Shortly after the infection we find microscopically the following (Bignami): The capillaries are devoid of parasites, the endovascular macrophages have disappeared, and the pigment is exclusively in the endothelial and Kupffer's cells. The necrotic parts of the lobules atrophy, and the vessels dilate in consequence.
Later on the lobules get rid of the pigment by means of mononuclear and polymorphonuclear leukocytes, which carry it to the periphery. At the same time regenerative changes are occurring in the liver cells.
As a result of the atrophy and regeneration we find here false angiomata and lymph cysts, there, enormously large lobules. The pigment is carried from the vessels by leukocytes and deposited in the perivascular lymph spaces. The perilobular connective tissue becomes hyperplastic.
Eventually, therefore, we have a large hard liver of reddish color, which, on section, shows conspicuously the granular looking lobules surrounded by their connective tissue stroma. The vessels are dilated ; the amount of blood in the organ is increased, and the pigment is no longer visible.
According to Kelsch and Kiener, a few months after the termination of an infection no pigment can be found in the organs. Bignami likewise observed that after three to four months the greatest portion of the pigment had disappeared.

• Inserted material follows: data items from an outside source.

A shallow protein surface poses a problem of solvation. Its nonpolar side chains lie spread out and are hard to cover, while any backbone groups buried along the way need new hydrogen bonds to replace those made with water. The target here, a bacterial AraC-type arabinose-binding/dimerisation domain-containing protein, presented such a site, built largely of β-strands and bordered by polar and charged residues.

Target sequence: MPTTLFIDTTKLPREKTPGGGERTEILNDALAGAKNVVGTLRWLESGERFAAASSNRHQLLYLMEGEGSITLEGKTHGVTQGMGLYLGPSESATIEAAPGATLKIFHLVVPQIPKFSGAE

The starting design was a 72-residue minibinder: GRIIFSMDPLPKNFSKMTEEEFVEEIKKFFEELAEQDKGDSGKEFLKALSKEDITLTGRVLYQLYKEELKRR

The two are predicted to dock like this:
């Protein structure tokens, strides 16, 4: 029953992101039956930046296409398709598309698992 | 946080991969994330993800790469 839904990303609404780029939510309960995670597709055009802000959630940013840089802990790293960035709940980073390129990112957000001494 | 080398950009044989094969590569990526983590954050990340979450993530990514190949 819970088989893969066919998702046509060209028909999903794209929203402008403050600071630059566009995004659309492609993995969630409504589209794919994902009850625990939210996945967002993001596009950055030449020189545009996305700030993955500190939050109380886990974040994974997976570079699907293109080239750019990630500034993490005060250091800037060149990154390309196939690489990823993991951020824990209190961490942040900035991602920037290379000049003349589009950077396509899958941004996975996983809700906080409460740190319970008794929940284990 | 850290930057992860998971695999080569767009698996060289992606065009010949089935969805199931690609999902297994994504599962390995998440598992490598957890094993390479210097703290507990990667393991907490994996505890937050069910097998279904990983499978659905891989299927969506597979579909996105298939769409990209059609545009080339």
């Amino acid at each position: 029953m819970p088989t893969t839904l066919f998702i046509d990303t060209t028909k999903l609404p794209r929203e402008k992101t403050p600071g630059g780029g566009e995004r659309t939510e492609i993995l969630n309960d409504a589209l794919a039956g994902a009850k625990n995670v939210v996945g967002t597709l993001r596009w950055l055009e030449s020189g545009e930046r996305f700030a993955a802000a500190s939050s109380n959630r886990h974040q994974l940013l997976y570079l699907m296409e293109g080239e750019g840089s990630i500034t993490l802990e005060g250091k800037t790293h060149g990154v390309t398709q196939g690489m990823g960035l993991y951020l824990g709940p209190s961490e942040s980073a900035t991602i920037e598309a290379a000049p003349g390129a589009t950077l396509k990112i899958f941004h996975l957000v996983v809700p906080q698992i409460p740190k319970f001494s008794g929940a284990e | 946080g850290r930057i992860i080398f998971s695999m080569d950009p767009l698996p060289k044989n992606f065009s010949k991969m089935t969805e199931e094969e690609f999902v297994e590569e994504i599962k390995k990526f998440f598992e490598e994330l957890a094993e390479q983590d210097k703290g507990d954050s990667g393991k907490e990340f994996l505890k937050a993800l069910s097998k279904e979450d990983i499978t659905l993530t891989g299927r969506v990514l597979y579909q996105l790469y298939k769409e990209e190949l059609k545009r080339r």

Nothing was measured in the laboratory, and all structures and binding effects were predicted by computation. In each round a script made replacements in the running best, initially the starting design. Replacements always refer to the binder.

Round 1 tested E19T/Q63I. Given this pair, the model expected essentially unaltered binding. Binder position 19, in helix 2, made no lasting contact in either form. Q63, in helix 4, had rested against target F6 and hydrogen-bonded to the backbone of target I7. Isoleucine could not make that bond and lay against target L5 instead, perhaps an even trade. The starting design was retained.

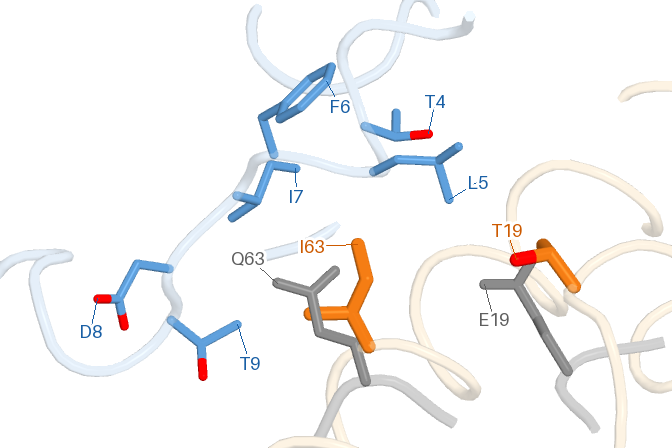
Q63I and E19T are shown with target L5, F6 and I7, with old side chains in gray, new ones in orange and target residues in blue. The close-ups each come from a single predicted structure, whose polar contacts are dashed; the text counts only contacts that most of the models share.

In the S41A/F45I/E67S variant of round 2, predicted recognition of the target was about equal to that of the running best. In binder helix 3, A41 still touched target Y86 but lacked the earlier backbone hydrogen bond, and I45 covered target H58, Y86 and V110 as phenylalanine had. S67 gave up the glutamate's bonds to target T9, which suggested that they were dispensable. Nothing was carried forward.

In addition to the three forms of parenchymatous nodular hepatitis (with hyperemia, with cirrhosis, and with adenoma) Kelsch and Kiener differentiate an insular cirrhosis with nodular hepatitis, an insular cirrhosis with diffuse parenchymatous hepatitis, and an annular cirrhosis with parenchymatous hepatitis. Though these cirrhoses have been carefully described by Kelsch and Kiener, we refrain from further details, since they have not, as yet, been generally accepted.
Marchiafava and, according to him, Bignami deny, as we have previously stated, that cirrhosis develops as a result of malaria . They admit a perilobular increase of connective tissue about the individual lobules, but assert, at the same time, that the branches of the portal vein are not only not destroyed, but further developed, while in Laennec's cirrhosis the connective tissue surrounds several lobules at a time and produces strangulation of the portal vessels. Moreover, the liver cells themselves show differences.